In the tumor cell, Tc-MIBI binds to the cytosol, as in the myocardium;19, 20 Tc-MIBI is cationic and lipophilic. The mitochondrial/plasma membrane potentials and cellular mitochondrial content of tumor cells can all play significant roles in tumor uptake of this agent. The uptake may also be influenced by an indirect phenomenon, such as increased tumor blood flow or capillary permeability.19, 20 In the current study, false negative results of Tc-MIBI SPECT in three patients with recurrent or residual NPC could be attributed to the small diameters (< 9 mm) of the lesions in relation to the resolution of the camera and partial volume effects. In addition, significant scatter effects from physiologic but intense Tc-MIBI uptake of the salivary glands may also decrease the sensitivity of Tc-MIBI SPECT for detecting recurrent or residual NPC (Figs. 1–3). In the current study, the sole case of a false positive Tc-MIBI SPECT finding was probably due to the accumulation of Tc-MIBI in an inflammatory lesion.21 In addition, we found that determining the precise location and the relationship between the recurrent or residual NPC and the surrounding structures is difficult using Tc-MIBI SPECT alone (Figs. 1–3). Therefore, a combination of anatomic imaging, such as CT with Tc-MIBI SPECT, is necessary to ascertain the location of recurrent or residual NPC.
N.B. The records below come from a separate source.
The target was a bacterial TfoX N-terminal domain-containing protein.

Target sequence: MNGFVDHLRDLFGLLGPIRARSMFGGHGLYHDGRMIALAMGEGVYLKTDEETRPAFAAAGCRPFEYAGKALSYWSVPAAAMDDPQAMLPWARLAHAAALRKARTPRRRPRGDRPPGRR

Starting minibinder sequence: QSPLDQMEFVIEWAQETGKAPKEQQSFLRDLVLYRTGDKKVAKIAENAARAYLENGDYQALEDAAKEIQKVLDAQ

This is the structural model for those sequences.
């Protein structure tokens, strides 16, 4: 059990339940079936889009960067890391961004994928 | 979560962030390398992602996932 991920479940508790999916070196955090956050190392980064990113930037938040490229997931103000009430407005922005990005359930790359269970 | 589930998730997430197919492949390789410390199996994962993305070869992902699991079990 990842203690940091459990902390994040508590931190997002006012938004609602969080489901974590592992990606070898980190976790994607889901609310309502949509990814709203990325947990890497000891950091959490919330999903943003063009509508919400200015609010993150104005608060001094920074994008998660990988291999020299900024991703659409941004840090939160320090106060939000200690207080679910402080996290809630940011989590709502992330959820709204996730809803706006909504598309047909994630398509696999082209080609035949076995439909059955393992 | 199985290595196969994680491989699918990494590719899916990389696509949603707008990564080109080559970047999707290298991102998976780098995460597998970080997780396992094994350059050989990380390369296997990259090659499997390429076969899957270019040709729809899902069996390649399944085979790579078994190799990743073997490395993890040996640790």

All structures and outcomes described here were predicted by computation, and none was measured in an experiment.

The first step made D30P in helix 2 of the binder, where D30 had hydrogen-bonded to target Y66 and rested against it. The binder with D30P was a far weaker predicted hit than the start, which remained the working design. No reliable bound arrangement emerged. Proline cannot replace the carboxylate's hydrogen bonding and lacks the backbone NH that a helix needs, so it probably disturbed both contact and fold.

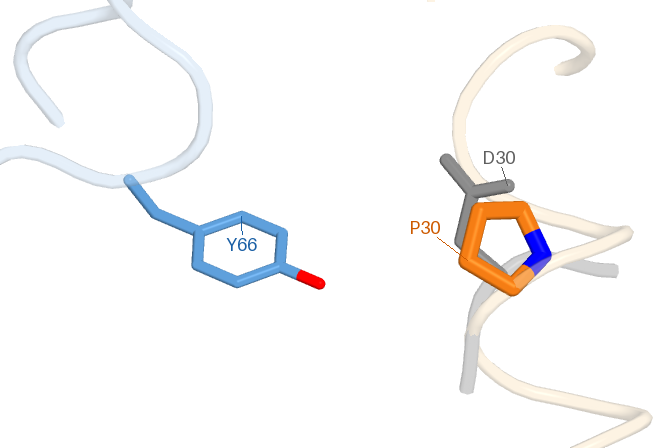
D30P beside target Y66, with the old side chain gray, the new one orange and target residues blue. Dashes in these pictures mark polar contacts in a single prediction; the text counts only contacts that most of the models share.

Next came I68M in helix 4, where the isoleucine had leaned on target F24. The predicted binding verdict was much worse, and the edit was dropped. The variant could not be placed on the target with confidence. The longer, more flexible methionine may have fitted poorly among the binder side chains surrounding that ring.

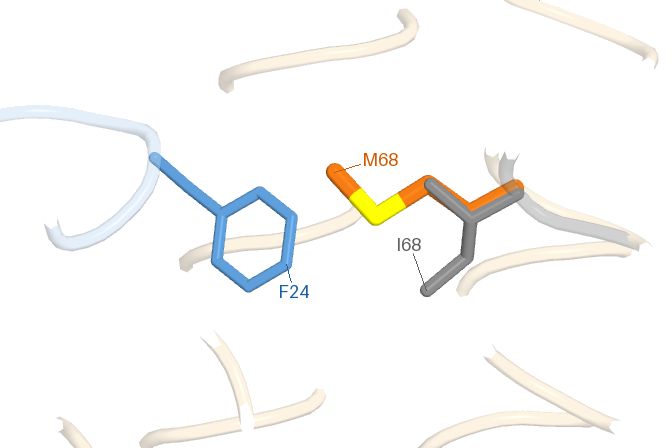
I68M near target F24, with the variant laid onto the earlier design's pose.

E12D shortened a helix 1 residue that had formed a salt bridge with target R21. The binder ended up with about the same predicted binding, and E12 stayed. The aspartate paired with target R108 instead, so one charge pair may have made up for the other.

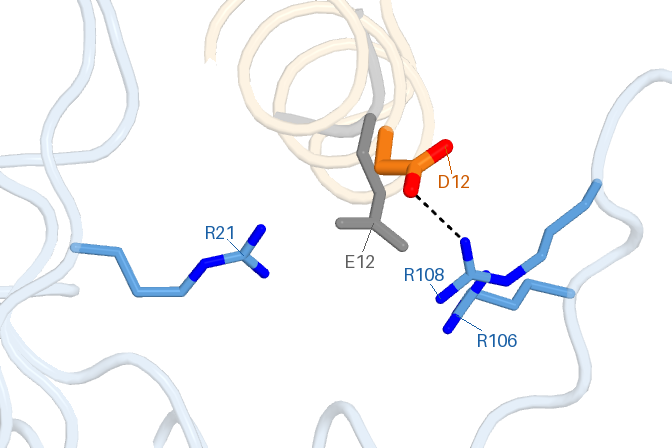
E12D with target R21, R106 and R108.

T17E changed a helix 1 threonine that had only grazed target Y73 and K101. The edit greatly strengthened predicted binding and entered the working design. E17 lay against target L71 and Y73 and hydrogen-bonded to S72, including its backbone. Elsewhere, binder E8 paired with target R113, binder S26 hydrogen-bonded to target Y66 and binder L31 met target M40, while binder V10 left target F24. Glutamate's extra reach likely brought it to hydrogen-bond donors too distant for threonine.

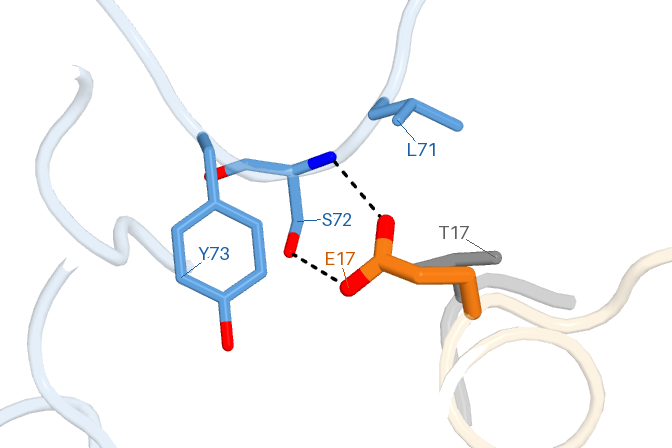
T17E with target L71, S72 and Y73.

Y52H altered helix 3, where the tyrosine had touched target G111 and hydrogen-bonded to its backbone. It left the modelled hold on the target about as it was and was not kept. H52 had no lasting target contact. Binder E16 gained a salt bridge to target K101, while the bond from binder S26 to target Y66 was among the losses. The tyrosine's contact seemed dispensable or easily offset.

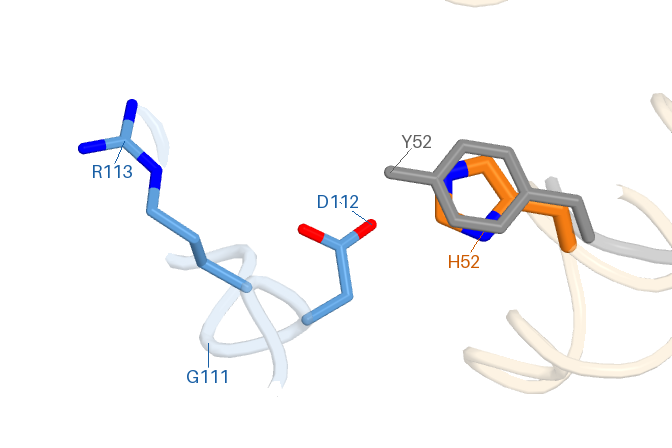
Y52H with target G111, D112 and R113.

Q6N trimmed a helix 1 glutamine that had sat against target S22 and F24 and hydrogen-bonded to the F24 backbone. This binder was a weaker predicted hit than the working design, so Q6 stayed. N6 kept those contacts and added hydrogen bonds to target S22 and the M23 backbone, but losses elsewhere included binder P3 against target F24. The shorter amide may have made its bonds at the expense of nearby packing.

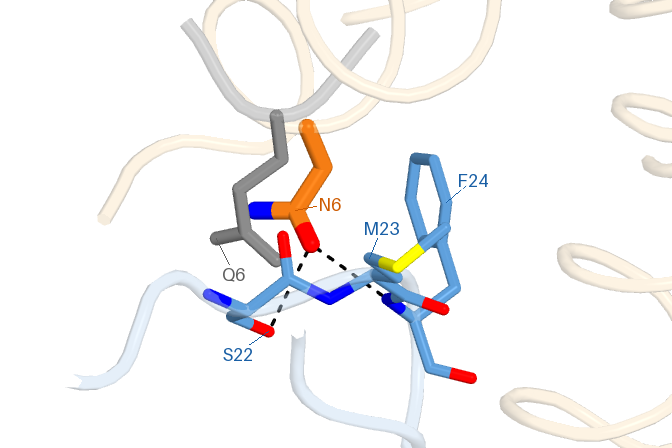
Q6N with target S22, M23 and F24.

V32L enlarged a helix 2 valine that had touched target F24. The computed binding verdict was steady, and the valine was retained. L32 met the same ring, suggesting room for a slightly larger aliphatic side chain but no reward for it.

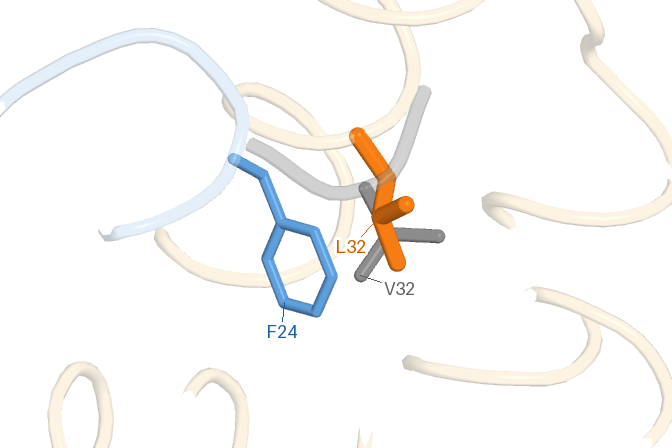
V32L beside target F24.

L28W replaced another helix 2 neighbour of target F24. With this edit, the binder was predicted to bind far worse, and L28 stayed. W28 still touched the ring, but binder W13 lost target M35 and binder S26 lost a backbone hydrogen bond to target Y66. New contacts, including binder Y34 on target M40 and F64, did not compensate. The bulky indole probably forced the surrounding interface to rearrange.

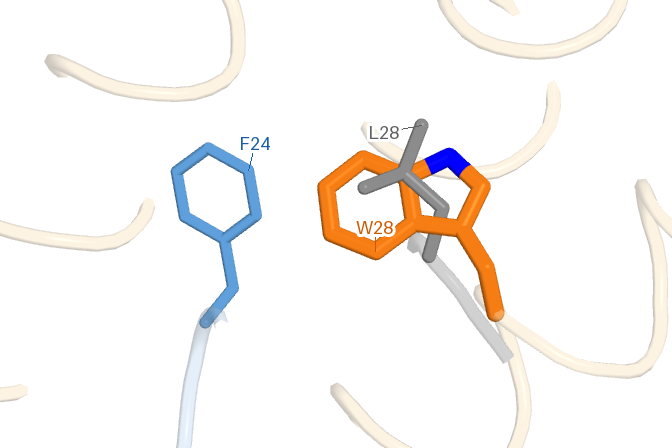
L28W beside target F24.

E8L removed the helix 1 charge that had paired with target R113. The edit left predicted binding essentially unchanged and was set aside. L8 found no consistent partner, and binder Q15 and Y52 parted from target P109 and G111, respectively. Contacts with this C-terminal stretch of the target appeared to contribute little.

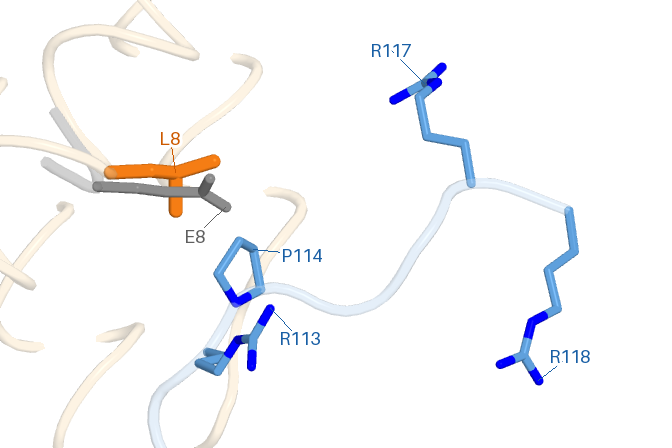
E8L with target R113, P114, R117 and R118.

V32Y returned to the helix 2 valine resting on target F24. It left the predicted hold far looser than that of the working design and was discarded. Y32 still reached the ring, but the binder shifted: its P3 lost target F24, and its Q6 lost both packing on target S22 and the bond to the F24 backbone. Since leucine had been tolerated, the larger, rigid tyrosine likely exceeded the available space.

For distinguishing recurrent or residual NPC (increased radioactivity) from fibrosis or scar tissue (reduced radioactivity) in irradiated fields with distortion of normal architecture, FDG-PET is definitely superior to CT.4, 5 In the current study, very good results were obtained from visual interpretation with sensitivity of 100%, specificity of 96%, and accuracy of 97%. However, some clinical22, 23 and laboratory studies24 have shown increased FDG uptake in inflammatory tissues. In the current study, one case showed accumulated FDG in benign and inflammatory tissues. However, FDG-PET correctly diagnosed all nine cases with incongruent findings between CT and Tc-MIBI SPECT. Because both primary NPC and neighboring metastatic lymph nodes have similar high FDG uptakes, and due to a lack of FDG uptake, no normally anatomic landmarks could be seen on FDG-PET images as references; we do not think that FDG-PET can differentiate primary NPC and neighboring metastatic lymph nodes.4, 25
We conclude that FDG-PET is the best tool to detect recurrent or residual NPC among the three imaging modalities. However, the combined use of CT and Tc-MIBI SPECT could reach the same sensitivity, specificity, and accuracy as FDG-PET. Because of the high cost and lack of availability, FDG-PET should be considered only when incongruent results exist between CT and Tc-MIBI SPECT for differentiating benign lesions and recurrent or residual NPC.